Va el Apóstol desjarretado, medio muerto, porque acaba de ser insultado y apedreado por la chusma en la vecina Iconio. Dios guía sus pasos a la casa de una familia judía, compuesta por una anciana venerable, llamada Lois, su hija Eunice y el hijo de ésta, Timoteo: verdaderos israelitas, amantes de la Ley de Moisés, a los que, ya al final de su vida, recordará Pablo con emocionada ternura por «la fe sincera que guardaban en sus corazones». La semilla evangélica, sembrada por el Apóstol con su arrebatadora elocuencia, cala pronto en estas almas sencillas, abiertas con franqueza de corazón a la verdad. Los tres abrazan con entusiasmo la doctrina de Jesús y reciben el Bautismo. Aquel hogar sería el núcleo de la futura comunidad cristiana de Listra. Así lo esperaba el Santo que, al ser nuevamente arrojado y perseguido por los judíos venidos de Iconio y Antioquía, marchaba de la Ciudad bendiciendo a Dios...
Un lustro después vuelve Pablo a Listra y se encuentra con un cuadro sorprendente: el germen por él plantado ha prosperado prodigiosamente en número y fervor; y el alma de todo ha sido Timoteo, joven de veinticinco años, pero «transformado en hombre perfecto y constituido en la plenitud de Cristo». Esto sobrepasa sus más ambiciosas esperanzas. Ansioso de asociarlo al ministerio del apostolado, se informa bien de su vida y actividades, recogiendo los más encendidos elogios, tanto en Listra como en Iconio y Derbe. Presintiendo que el Señor «va a devolverle con Timoteo lo que le quitara con Bernabé», le lanza la atrevida proposición, que el joven acepta con clara alegría, con espontánea docilidad. El Colegio presbiterial le impone las manos, y sobre él desciende el espíritu de Jesús, «espíritu de fortaleza, de amor y de sabiduría».
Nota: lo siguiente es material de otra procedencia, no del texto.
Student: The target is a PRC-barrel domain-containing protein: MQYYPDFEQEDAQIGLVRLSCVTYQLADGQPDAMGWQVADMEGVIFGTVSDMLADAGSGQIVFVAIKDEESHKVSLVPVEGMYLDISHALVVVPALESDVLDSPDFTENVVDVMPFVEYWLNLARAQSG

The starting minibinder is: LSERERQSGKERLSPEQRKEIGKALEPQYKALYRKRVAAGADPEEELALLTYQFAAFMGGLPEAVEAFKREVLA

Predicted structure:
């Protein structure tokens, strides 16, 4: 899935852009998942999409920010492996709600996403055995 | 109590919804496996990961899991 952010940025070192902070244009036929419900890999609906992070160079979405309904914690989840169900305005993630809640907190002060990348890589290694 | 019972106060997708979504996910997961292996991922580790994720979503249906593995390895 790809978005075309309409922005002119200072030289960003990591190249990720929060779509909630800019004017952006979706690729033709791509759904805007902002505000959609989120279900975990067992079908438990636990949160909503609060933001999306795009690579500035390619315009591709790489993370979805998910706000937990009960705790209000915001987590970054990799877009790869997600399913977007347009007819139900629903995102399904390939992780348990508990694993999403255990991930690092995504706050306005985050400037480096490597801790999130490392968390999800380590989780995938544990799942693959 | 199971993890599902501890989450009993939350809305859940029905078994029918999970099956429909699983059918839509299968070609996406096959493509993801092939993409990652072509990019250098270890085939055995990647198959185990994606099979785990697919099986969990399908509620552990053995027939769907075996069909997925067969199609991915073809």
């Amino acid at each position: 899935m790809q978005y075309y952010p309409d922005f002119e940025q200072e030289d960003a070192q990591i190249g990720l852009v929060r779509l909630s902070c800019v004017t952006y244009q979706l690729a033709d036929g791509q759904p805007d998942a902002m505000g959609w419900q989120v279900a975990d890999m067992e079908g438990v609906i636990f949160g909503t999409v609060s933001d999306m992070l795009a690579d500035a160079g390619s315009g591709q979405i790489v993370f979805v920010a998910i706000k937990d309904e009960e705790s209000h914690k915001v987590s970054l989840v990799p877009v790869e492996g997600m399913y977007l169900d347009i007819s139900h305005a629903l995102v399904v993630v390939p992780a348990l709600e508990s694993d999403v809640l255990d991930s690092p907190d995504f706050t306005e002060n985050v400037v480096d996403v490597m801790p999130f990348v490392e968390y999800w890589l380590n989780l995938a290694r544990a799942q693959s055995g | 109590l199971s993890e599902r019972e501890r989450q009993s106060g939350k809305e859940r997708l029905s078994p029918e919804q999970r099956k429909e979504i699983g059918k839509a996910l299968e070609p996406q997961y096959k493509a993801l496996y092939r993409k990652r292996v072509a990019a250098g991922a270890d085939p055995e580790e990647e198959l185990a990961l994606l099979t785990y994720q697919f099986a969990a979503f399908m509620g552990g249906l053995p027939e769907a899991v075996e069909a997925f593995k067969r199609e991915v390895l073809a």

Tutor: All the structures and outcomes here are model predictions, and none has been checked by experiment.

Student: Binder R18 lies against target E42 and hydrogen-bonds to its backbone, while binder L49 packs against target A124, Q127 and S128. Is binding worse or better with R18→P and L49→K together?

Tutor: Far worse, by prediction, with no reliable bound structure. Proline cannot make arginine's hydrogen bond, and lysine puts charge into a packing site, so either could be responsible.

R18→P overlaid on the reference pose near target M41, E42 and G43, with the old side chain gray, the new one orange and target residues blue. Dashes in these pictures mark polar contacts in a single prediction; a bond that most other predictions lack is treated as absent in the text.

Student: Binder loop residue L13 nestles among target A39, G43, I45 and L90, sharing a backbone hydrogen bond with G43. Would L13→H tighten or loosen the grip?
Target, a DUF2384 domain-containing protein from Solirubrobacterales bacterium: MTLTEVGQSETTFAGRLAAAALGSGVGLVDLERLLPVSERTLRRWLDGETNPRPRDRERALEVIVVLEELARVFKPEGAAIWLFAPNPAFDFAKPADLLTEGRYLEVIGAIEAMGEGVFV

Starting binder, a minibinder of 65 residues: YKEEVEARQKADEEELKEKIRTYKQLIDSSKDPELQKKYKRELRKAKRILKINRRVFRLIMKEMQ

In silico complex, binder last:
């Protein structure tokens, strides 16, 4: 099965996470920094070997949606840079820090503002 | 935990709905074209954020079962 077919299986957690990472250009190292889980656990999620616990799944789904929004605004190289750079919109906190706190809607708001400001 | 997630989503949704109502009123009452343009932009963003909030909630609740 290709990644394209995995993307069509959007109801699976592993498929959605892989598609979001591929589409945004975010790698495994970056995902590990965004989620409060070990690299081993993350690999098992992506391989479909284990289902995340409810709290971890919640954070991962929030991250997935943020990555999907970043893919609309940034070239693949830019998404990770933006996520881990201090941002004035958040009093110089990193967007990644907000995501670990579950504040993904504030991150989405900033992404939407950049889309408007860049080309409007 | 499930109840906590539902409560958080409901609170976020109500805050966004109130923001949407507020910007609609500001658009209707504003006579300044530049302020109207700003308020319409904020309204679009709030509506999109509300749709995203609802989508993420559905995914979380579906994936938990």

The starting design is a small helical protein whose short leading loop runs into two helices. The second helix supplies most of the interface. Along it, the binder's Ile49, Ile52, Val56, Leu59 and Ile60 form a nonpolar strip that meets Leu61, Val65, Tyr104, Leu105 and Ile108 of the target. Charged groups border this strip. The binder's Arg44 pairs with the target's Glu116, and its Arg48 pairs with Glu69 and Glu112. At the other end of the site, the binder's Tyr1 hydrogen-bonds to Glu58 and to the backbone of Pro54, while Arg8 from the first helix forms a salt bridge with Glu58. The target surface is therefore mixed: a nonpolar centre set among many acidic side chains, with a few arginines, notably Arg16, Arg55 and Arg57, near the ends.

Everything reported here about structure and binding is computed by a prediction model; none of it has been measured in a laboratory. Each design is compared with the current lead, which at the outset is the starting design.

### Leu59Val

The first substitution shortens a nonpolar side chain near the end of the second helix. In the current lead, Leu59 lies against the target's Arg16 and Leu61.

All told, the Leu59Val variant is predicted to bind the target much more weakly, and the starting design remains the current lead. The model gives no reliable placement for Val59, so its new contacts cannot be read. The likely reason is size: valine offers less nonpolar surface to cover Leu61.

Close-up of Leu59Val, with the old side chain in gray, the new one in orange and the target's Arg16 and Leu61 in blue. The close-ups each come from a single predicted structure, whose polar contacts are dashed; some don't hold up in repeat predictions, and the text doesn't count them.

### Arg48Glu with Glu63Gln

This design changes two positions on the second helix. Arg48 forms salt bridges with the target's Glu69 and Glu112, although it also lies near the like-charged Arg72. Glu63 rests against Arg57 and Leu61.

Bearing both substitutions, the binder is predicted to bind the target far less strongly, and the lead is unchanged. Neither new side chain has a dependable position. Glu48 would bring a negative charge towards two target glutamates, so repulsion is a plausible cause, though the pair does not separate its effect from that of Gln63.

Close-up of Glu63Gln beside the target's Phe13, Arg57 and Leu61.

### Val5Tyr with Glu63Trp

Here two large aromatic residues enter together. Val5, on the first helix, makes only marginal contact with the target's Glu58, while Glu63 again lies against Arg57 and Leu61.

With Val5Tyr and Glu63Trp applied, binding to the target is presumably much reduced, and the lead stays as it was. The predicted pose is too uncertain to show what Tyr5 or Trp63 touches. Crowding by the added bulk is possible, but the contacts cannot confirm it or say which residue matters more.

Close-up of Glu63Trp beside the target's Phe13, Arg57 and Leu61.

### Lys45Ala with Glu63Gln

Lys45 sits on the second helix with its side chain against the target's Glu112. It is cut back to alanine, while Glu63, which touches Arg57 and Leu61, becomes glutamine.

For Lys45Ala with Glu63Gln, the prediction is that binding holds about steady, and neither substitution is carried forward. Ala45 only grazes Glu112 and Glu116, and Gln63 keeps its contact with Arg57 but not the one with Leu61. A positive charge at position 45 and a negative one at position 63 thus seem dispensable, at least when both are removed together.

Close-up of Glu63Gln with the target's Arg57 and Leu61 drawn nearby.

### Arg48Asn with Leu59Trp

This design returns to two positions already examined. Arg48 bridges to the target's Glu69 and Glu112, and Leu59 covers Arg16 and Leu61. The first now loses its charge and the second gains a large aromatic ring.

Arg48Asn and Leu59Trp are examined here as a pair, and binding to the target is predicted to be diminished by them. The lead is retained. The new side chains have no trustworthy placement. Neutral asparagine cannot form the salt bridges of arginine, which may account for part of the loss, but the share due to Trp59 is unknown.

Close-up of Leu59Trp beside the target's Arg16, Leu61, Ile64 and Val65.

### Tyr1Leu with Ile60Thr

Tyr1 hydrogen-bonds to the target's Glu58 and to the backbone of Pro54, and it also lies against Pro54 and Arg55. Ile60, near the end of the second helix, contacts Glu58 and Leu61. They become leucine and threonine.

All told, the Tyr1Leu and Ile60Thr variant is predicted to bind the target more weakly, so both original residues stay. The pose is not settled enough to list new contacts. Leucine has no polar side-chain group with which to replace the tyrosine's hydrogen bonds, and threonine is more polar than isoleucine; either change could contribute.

Y ya desde este momento la carrera de ambos se confunde, porque Timoteo acompaña a Pablo a todas partes, convertido en su propia sombra, o —dicho con palabra del Apóstol— en «su verdadero hijo, su hijo amantísimo y fiel en el Señor, partícipe de su espíritu, su alma misma, su otro yo, su hermano, su colaborador, el esclavo de Jesucristo, el ministro de Dios, el imitador perfecto de sus virtudes apostólicas, el iniciador de su método misional». El maestro es el amor ardiente, el celo insaciable, el corazón audaz para quien el mundo resulta estrecho; el discípulo, todo lo contrario: tímido, impresionable, reservado; pero dócil, sincero y fiel, y capacitado, por su pureza y elevación de miras, para comprender al Apóstol y adaptarse al ritmo de su actividad pasmosa. Juntos constituirán, completándose, el tipo perfecto, ideal, de apóstol.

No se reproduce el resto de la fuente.